Items from a dataset:
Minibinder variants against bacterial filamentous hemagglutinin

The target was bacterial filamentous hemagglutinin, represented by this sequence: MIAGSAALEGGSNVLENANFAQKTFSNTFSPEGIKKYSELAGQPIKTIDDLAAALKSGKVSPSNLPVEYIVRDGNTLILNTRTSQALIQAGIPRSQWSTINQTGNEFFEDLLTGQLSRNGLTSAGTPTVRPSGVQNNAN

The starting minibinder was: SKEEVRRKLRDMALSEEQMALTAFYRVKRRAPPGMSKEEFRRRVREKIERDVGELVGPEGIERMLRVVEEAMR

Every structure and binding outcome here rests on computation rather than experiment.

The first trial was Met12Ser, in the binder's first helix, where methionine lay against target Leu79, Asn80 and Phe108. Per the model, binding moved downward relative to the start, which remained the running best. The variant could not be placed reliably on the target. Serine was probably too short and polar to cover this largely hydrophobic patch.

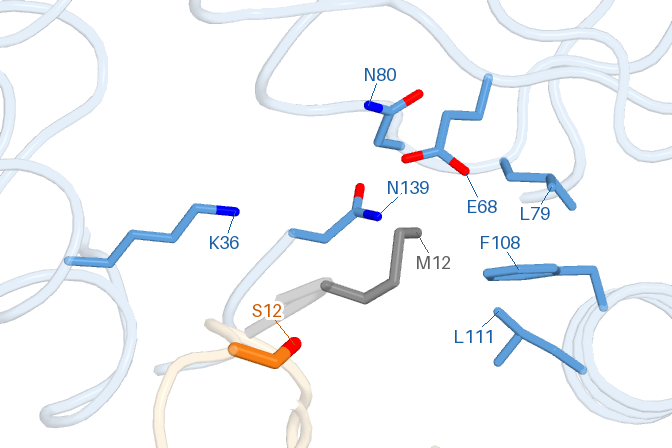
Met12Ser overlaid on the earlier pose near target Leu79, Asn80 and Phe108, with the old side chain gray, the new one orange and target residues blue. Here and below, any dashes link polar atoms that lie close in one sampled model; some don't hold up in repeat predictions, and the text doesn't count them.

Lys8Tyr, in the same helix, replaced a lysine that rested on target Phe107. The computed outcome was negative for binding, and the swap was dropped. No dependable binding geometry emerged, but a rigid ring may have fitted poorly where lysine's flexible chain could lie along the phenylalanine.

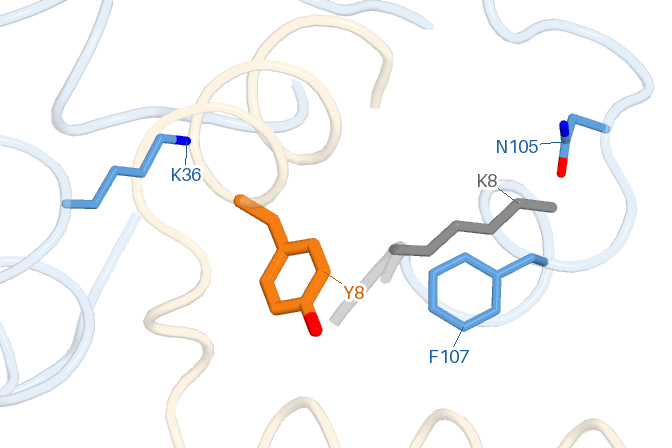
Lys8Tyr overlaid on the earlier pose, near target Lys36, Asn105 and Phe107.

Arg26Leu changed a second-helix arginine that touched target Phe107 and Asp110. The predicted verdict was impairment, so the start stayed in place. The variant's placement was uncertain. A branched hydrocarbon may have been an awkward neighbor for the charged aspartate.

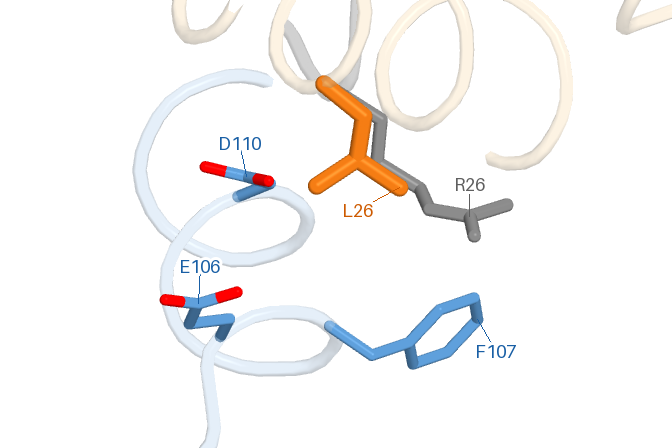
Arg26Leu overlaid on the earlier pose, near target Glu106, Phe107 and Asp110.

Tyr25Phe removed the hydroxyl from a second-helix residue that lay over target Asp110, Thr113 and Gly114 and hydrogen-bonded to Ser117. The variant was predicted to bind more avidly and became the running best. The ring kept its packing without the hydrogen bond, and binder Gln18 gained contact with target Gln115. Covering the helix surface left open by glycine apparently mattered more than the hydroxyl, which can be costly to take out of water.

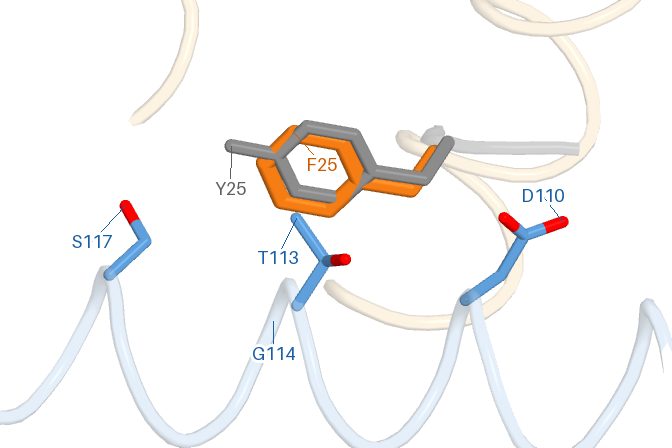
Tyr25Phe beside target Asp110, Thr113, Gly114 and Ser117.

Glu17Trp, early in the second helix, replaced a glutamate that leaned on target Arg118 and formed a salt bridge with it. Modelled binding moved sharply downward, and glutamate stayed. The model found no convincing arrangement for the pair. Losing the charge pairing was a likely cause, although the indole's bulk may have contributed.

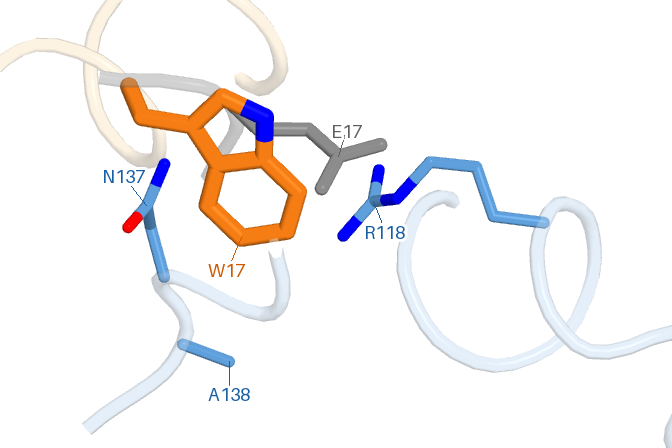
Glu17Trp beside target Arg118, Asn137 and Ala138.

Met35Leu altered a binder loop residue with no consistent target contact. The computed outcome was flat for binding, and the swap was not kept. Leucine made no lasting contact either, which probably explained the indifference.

## TASK BRIEF
Please find the lines in the data that contain the word "hemagglutinin" and copy them.

## ANSWER SPACE
Minibinder variants against bacterial filamentous hemagglutinin
The target was bacterial filamentous hemagglutinin, represented by this sequence: MIAGSAALEGGSNVLENANFAQKTFSNTFSPEGIKKYSELAGQPIKTIDDLAAALKSGKVSPSNLPVEYIVRDGNTLILNTRTSQALIQAGIPRSQWSTINQTGNEFFEDLLTGQLSRNGLTSAGTPTVRPSGVQNNAN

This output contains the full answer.